I would usually encourage people to work through there problems, but in this case I can't. It's not healthy for you to be in a relationship like this. Once the two of you get married, it will only get worse. His mentality will change from "What can I get away with?" to "Now that we're married, I can do whatever I want." Which to me, it already seems like the case.
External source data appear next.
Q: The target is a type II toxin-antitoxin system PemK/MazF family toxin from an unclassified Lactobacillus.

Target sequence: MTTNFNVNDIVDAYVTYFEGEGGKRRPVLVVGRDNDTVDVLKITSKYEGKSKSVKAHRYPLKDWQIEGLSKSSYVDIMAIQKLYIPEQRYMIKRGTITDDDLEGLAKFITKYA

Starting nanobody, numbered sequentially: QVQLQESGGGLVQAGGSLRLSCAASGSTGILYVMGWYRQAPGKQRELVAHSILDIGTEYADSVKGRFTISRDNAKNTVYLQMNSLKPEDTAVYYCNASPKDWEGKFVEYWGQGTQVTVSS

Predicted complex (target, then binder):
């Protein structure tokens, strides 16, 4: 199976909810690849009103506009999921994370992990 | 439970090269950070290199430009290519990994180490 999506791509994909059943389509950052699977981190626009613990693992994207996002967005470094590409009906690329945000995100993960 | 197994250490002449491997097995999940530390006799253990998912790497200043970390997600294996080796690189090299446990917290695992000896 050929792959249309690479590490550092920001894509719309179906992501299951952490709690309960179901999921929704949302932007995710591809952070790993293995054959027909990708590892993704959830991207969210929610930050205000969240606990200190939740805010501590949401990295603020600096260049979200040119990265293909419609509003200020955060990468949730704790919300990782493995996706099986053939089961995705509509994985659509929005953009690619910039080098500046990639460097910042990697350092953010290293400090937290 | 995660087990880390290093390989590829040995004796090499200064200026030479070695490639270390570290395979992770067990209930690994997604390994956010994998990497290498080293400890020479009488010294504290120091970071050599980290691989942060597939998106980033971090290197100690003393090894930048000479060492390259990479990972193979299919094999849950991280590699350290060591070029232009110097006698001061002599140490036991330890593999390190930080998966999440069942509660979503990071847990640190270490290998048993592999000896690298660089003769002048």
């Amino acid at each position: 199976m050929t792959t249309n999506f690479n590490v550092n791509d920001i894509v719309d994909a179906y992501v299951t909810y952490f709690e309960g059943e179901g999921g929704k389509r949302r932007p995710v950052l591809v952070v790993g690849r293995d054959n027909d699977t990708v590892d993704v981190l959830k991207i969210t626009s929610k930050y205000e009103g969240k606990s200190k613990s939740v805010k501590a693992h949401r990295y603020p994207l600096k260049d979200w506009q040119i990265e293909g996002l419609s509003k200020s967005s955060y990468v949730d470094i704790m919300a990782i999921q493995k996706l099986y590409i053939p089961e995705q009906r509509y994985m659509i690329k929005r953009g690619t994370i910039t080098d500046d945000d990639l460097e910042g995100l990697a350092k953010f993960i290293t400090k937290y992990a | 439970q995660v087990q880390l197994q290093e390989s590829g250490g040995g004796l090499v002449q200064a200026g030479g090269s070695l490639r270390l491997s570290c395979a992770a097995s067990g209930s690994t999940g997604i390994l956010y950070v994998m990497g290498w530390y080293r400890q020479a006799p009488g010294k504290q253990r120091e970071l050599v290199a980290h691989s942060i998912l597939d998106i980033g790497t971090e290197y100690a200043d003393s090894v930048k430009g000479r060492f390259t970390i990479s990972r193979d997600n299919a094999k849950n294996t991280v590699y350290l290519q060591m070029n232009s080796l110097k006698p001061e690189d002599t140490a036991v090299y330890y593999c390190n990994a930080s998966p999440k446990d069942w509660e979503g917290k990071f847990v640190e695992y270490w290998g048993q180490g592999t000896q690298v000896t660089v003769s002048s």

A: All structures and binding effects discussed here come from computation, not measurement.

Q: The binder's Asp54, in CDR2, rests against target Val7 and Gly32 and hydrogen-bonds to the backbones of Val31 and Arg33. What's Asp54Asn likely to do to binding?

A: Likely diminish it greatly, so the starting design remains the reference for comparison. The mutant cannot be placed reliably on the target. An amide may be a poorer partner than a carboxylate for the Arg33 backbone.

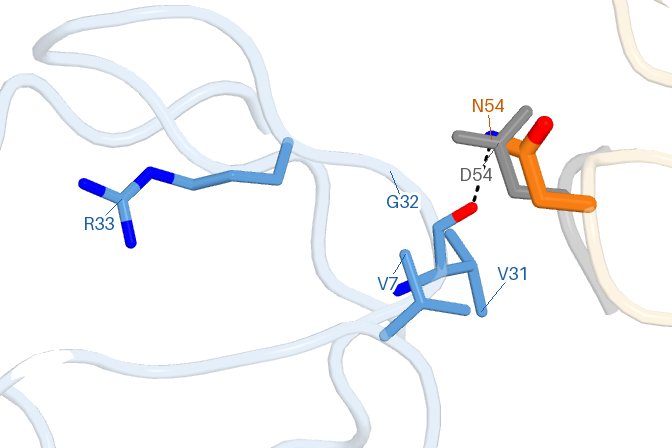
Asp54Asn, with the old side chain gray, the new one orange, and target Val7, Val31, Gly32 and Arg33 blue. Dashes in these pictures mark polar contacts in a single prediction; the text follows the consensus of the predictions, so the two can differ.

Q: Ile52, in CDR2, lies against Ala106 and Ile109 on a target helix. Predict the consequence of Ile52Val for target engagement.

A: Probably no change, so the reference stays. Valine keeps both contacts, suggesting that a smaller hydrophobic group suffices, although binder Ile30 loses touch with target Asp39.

Get out of the relationship. asap.
Just so you know, psychological causes do affect sex drive which it appears your fianc? gives you stress, anxiety, depression, etc. Depending on how long you've had low libido, I suggest seeing Dr because it could also be medically related (cancer, diabetes, neurological) that affects sex drive. I recall we all gave you advice to not get married but you're in denial, it might be your insecurity that doesn't think you can do better. Hopefully, you will see a therapist soon to know you should be treated with upmost respect, admiration, affection, etc. This is the person you'll spend forever with and you shouldn't be stressed out when you're not even married yet. When you get married, things will get 'comfortable' and he will know he can step on you and you won't leave...good luck and hoping you get help, to move on without him.
And even if he is sober as the proverbial judge, rethink any man who will not permit you to work!!!
That in itself is abusive and controlling.
You also will be walking on eggs with this jerk -- you'll be walking on eggs when he drinks and you'll be on them constantly even when he is NOT drinking. Who know what he will restrict you from doing next?
If you are sitting home all day with no money and pretty much can't go anwhere or do anything because you have no job and no money, thanks to this guy...wow, don't ask me what I think of a creep like your FI.
Get out NOW. You are only engaged to this jerk; you have no legal and binding contract between the 2 of you.